毕飞宇是一个能够敏感地捕捉现实气息的作家,小说《家事》中的故事发生于几个高中生之间。写中学生生活并不容易,其难度在于,教育体制和社会环境的因素,使得他们生活内容本身乏善可陈,而如若叙写他们对于常规束缚的挣脱和成长中的痛苦和幻灭,又容易落入成长小说的窠臼。毕飞宇的敏锐和写作功力,使他从这有难度的题材中找寻到独特的切入点,故事的行进与人物心理的两重奏使小说呈现出别样的风貌。
一、假定性身份与故事发展
在这样一个时代里,一切都以惊人的速度快速运转着,代际的划分似乎也超越了传统的辈分之别,而代之以十年为一个周期的文化意义上的区分。70后、80后、90后,一代一代的更迭让人目不暇接,这种人为的代际划分方式在大众传播的过程中,不断凸显著各自思想观念和生活方式的差异,夸大着所谓的代沟。《家事》中的高中生们应当归于90后,这一代人与80后有着一种相同的命运,那就是计划生育政策使得他们成为独生子女,百般的娇宠、生活内容的单调以及来自升学的压力,使得他们的生活既是孤独的又是苍白的。在80后长大成人并且开始在社会生活中占有一席之地之后,还未长大的90后一代又成为替补,站在迈向成年的过渡位置上。毕飞宇选取了这样一个新颖的切入点,体现出他的现实敏感性。没有兄弟姐妹的高中生们,为了调剂乏味的学习生活,为自己网罗了一大群“亲戚”,这些“亲戚”分布在同一年级的不同班级里,组成了一个松散而又彼此相连的“大家庭”。这些由同龄人扮演的爸爸妈妈舅舅舅妈,哥哥姐姐弟弟妹妹等等,带有某种程度上的戏谑色彩。成为“夫妻”的两人未必就存在真实的恋爱关系,更不用说其他种种“亲戚”关系的虚拟性,但他们以半是玩笑半认真的态度,来获取对多样性情感缺失的补偿。这些孩子有着更加脆弱的内心和更加渴望融入群体的愿望。
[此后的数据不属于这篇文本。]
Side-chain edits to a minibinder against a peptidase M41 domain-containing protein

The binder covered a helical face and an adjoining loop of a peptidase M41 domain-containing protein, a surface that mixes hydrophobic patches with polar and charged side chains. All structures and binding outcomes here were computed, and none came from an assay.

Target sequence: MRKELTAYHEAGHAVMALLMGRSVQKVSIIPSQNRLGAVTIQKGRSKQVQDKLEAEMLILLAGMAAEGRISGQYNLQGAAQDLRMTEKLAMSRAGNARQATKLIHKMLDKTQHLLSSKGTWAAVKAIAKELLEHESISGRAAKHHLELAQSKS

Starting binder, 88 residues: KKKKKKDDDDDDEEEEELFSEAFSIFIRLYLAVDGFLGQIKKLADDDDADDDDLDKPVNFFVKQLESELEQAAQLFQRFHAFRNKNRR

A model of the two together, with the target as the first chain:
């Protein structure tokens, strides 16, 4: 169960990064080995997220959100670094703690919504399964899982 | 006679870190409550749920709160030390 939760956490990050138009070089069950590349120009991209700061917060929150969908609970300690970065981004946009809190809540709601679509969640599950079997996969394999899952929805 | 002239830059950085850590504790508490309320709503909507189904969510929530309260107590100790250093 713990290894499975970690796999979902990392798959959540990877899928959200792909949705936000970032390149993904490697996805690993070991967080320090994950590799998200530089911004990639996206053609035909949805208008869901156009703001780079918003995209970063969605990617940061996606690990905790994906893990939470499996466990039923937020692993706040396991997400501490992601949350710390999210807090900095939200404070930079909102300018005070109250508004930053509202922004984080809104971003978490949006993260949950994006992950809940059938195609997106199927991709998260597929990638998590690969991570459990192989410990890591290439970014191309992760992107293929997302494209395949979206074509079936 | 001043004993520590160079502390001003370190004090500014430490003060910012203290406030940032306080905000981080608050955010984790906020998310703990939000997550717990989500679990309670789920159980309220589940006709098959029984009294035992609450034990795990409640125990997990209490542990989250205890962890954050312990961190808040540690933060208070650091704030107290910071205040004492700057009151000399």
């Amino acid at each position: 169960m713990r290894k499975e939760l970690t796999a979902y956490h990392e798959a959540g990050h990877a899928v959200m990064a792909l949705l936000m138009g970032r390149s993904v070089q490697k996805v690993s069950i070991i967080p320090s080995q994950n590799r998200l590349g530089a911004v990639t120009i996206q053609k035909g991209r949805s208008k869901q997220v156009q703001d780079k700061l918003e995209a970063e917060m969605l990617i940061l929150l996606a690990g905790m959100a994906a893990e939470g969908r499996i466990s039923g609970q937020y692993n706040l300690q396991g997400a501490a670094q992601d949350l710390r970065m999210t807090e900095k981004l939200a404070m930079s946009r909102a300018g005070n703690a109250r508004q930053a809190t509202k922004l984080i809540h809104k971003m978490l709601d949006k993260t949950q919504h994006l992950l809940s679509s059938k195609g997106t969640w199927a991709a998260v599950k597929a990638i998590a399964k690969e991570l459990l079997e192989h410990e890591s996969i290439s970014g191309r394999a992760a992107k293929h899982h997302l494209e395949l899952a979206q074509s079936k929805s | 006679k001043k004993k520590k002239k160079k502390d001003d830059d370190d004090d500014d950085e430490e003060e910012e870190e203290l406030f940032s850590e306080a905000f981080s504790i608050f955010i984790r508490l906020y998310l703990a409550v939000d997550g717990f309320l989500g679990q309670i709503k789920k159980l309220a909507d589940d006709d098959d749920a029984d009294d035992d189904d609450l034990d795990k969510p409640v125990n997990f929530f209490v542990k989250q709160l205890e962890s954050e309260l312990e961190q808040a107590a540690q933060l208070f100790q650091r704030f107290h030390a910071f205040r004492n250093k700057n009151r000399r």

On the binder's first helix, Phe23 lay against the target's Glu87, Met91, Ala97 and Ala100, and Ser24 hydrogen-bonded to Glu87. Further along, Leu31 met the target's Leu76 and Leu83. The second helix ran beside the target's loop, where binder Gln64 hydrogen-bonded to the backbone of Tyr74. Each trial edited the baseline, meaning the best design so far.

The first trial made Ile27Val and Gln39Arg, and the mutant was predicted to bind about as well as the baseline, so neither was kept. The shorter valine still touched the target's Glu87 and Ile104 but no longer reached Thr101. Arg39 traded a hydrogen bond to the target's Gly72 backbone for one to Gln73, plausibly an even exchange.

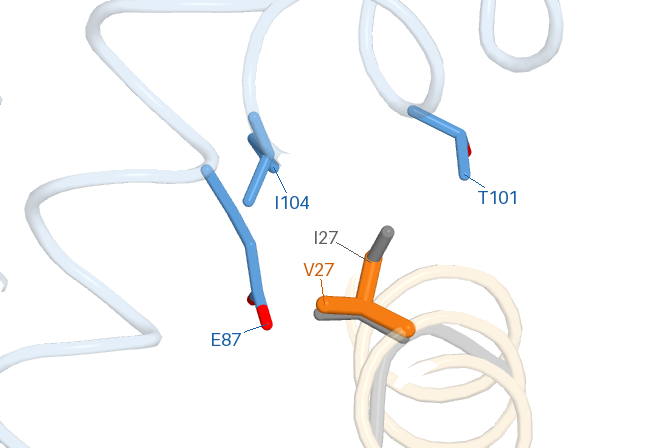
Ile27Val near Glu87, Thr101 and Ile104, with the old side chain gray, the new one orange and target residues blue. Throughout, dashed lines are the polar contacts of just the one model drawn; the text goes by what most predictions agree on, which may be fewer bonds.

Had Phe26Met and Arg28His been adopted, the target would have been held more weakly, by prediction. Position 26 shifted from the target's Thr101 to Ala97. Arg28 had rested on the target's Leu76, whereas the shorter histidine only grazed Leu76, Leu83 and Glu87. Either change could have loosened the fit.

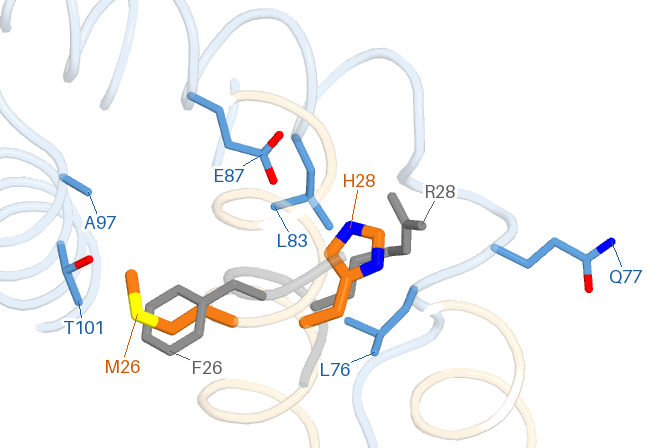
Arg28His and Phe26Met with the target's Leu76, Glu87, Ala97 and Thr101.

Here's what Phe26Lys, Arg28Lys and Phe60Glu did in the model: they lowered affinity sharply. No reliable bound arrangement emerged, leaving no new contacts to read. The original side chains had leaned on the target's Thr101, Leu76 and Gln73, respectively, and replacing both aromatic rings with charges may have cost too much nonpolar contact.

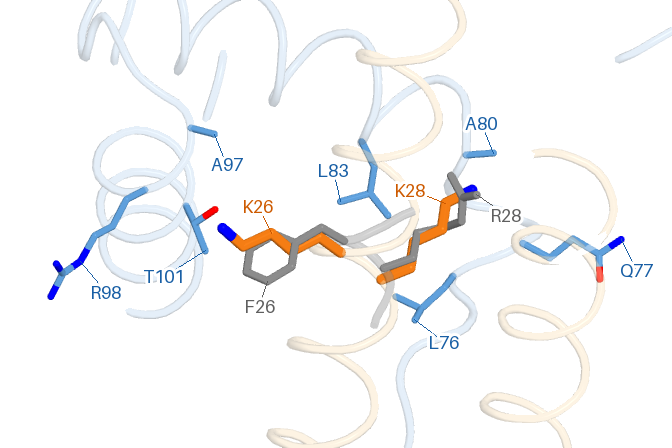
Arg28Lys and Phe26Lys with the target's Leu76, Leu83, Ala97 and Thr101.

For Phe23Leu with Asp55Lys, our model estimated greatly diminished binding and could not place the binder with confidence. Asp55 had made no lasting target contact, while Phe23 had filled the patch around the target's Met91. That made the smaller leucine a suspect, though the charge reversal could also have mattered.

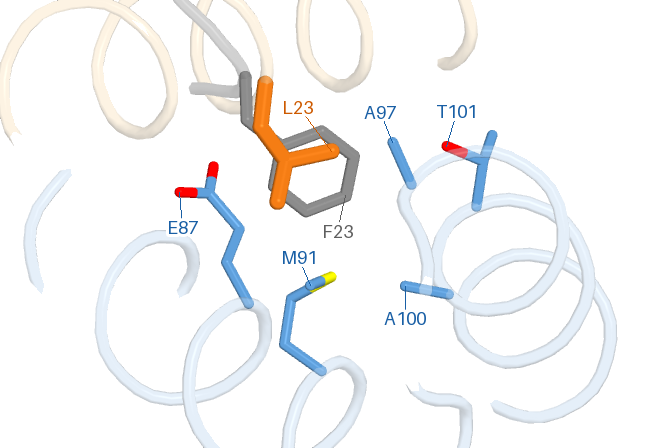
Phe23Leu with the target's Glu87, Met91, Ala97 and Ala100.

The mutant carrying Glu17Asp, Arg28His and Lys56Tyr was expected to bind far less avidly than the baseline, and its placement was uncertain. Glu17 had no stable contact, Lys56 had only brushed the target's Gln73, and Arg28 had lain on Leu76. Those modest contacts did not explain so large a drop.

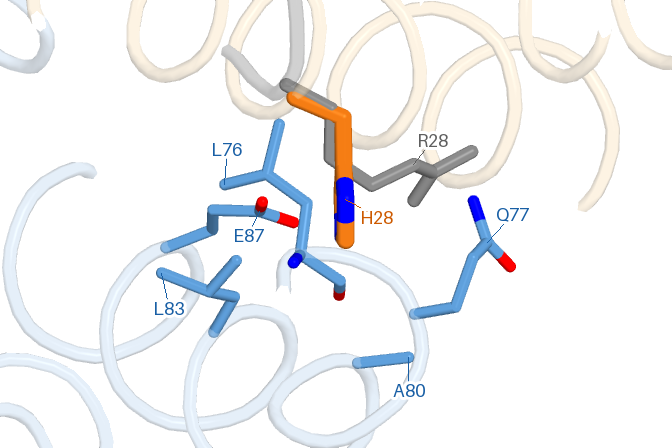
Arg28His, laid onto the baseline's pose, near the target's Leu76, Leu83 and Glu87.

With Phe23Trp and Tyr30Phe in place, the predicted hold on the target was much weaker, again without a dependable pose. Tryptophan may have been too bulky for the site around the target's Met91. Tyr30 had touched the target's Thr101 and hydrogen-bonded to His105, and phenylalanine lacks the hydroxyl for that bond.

小说是从小艾拒绝同班男生乔韦的恋爱请求开始的。说起来有些可笑,如今的父母对子女的保护如此强烈,学校为保证升学率禁止学生恋爱,使得这些似乎什么都懂的早熟的孩子,对于情感却缺乏应有的正常体验,以至于他们很难获得必不可少的、直接的人生经验,这种对智力因素(更准确地说是教材知识的学习)的片面强调所导致的心灵成长的相对滞后,也使得他们对于生活的认知停留在粗浅的层面。小艾就是一个单纯的女孩,她以“不想在中学阶段谈恋爱”为由,回应青春期躁动的男孩们的表白。如果故事停留在一个因遭到婉拒或者跌入爱河而情感受伤的层面,就会变得老套。小说的不同之处在于小艾与田满的相遇,小艾的一个玩笑式的提议,竟然使他们成了“母子”。这样一种开端方式,为两个年轻人以后的交往事先设定了距离,也为他们彼此的关系设立了一种安全的身份,在这样一个身份后面,相互之间可以保持朋友和亲人般的情感交流,同时又不至于带来可能的伤害。因此,这样一种虚拟的身份构成了人物关系和小说发展的阀门,这个阀门的松与紧,开与关,决定着小说的节奏和人物情感的起伏。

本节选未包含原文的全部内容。